EXERCISE. Every line below from the one with "Carrying E32A/N44H, the" through the one with "## Step 2: A9M" is to be repeated exactly, with no picture among them.

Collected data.
== Segment start ==

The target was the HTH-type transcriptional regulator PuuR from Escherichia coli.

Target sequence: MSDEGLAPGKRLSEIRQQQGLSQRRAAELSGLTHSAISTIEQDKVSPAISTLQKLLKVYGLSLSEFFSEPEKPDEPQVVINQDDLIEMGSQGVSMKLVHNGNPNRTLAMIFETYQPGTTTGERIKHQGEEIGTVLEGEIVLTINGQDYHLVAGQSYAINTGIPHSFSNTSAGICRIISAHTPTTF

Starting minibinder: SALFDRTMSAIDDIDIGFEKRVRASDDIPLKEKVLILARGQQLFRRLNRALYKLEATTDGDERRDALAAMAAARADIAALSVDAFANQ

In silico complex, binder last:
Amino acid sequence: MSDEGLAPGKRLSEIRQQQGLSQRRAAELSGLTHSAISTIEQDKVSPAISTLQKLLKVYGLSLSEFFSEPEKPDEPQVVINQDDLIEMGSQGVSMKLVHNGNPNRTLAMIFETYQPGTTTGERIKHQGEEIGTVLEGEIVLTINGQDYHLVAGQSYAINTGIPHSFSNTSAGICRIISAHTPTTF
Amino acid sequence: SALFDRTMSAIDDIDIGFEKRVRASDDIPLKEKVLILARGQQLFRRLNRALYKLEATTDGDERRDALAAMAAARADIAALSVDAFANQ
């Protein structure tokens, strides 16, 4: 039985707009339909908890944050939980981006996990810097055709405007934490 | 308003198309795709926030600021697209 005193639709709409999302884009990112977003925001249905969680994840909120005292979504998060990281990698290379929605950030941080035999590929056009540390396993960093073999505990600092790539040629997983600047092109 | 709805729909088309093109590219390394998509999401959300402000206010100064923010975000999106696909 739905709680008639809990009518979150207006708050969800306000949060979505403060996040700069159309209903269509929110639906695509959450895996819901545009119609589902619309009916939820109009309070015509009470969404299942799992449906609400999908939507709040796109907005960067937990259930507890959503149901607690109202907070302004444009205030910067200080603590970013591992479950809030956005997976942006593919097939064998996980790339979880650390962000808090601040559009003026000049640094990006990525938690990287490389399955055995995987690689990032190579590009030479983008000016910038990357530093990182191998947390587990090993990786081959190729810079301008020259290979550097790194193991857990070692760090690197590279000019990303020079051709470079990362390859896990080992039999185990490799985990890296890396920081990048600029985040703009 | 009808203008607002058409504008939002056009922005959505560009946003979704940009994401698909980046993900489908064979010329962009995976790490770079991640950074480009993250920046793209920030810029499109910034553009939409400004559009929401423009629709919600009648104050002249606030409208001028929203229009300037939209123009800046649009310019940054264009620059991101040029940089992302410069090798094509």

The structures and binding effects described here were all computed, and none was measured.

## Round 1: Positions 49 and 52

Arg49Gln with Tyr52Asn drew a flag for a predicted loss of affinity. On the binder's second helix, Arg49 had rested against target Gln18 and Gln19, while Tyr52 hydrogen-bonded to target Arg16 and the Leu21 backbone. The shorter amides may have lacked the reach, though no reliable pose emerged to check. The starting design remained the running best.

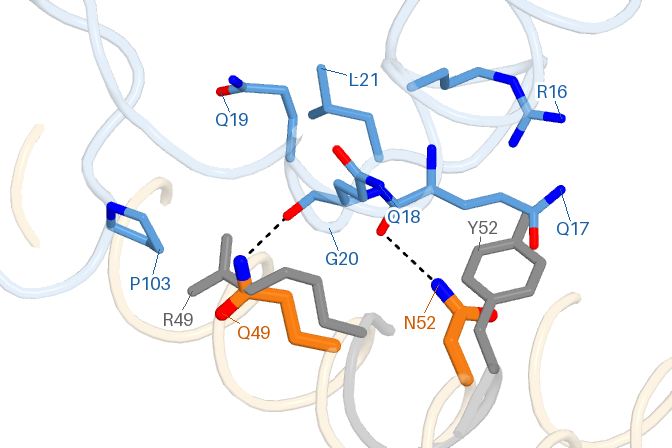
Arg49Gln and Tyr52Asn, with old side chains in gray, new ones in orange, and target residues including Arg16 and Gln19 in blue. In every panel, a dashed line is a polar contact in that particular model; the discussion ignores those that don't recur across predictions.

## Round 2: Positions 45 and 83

== Segment end ==
== Segment start ==

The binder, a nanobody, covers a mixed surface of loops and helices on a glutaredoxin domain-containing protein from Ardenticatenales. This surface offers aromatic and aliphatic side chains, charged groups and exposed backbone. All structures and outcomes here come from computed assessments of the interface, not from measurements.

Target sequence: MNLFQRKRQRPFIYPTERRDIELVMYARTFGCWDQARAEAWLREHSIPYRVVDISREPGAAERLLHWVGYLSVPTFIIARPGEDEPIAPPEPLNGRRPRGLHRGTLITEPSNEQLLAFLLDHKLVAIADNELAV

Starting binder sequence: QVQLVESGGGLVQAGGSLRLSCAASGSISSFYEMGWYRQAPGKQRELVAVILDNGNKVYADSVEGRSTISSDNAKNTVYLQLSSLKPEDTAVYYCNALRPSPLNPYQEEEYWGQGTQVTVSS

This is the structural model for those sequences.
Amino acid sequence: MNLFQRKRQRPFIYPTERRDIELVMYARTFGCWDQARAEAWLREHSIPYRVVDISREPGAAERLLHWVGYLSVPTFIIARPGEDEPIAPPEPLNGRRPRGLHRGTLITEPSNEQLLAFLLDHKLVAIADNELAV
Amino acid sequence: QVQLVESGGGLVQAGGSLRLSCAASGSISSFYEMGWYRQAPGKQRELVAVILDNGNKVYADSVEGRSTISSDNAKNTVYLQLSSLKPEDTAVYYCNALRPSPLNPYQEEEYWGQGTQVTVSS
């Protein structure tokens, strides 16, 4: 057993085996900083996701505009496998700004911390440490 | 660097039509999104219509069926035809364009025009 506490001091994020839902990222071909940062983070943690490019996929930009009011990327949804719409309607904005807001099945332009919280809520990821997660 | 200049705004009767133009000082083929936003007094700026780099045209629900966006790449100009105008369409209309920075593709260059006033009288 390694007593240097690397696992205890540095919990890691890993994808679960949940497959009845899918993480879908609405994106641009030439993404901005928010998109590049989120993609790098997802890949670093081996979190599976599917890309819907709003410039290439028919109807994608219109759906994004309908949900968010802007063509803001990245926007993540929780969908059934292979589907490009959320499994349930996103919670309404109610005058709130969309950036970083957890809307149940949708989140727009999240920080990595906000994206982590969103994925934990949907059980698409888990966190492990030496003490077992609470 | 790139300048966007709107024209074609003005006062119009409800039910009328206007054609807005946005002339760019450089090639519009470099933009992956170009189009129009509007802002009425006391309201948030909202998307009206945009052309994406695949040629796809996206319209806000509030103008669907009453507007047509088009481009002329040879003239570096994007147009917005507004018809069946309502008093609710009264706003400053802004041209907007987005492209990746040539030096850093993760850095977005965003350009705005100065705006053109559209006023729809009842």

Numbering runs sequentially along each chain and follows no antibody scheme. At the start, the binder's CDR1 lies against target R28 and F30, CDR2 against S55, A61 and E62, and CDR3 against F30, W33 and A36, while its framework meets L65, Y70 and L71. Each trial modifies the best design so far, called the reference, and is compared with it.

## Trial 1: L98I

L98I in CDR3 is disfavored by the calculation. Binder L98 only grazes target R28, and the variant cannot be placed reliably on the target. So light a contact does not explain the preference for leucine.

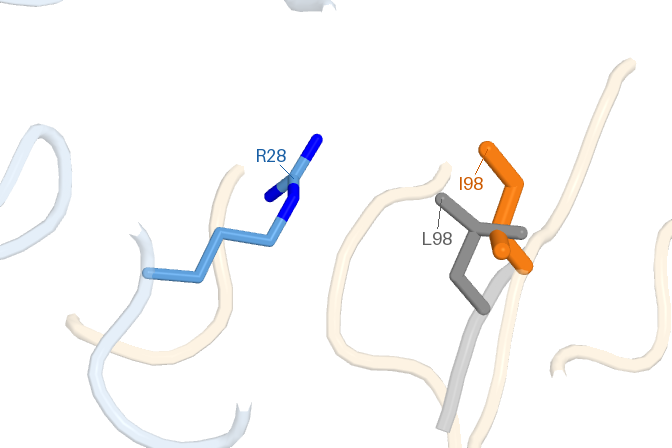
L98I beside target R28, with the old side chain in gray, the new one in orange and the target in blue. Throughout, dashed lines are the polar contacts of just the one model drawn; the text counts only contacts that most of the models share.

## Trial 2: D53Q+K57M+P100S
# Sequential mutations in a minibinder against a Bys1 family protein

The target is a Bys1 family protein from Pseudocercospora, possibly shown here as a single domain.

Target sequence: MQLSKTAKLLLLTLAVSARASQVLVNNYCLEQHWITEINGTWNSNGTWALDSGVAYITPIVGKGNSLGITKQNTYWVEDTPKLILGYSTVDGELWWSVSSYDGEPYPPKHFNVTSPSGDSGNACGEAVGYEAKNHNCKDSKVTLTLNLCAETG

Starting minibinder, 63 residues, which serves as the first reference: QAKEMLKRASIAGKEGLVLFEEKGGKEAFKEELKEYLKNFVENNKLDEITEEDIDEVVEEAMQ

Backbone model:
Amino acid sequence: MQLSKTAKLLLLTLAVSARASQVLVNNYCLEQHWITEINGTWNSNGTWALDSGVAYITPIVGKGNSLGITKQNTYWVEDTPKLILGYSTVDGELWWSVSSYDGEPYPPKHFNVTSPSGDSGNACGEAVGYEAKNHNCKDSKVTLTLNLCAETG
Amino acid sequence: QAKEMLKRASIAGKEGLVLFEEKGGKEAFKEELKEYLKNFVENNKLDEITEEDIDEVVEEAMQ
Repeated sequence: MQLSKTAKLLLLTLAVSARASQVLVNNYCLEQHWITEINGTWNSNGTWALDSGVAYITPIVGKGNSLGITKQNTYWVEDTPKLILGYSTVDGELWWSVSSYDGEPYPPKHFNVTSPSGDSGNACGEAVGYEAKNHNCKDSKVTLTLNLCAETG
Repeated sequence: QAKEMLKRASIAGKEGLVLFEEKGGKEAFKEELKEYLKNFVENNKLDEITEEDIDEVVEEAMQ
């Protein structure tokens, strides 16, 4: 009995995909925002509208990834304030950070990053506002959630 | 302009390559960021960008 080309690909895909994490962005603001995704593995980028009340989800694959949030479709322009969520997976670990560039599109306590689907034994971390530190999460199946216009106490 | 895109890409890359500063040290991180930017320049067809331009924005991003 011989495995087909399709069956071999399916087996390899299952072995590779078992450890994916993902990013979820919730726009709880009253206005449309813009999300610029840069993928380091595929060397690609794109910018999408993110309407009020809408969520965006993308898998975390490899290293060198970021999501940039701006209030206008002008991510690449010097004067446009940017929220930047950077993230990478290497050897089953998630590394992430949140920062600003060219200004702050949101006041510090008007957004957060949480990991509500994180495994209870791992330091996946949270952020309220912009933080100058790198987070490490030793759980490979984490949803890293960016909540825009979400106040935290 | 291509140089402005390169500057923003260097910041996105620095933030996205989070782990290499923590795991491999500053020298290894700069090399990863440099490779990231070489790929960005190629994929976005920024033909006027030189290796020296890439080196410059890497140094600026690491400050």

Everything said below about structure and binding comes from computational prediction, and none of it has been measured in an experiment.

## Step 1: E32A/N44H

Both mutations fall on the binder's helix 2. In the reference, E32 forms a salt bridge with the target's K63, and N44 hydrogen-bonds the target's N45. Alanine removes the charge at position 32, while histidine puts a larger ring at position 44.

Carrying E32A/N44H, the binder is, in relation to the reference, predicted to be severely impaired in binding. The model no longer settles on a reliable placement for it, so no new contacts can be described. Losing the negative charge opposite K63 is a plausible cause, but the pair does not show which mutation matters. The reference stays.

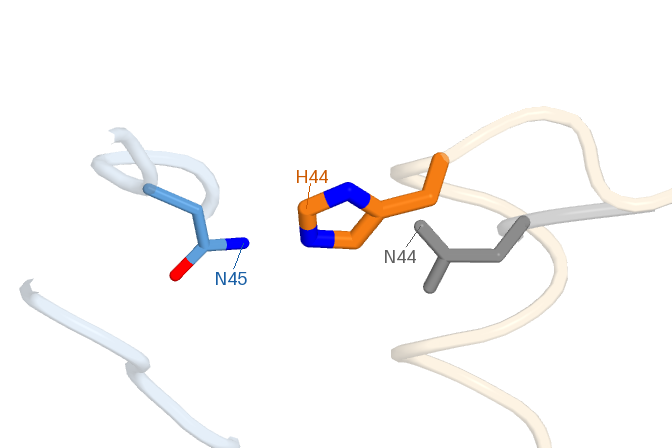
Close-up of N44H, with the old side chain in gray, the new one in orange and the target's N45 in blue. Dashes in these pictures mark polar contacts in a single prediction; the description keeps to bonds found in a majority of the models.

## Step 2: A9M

== Segment end ==

TASK OUTPUT.
Carrying E32A/N44H, the binder is, in relation to the reference, predicted to be severely impaired in binding. The model no longer settles on a reliable placement for it, so no new contacts can be described. Losing the negative charge opposite K63 is a plausible cause, but the pair does not show which mutation matters. The reference stays.

Close-up of N44H, with the old side chain in gray, the new one in orange and the target's N45 in blue. Dashes in these pictures mark polar contacts in a single prediction; the description keeps to bonds found in a majority of the models.

## Step 2: A9M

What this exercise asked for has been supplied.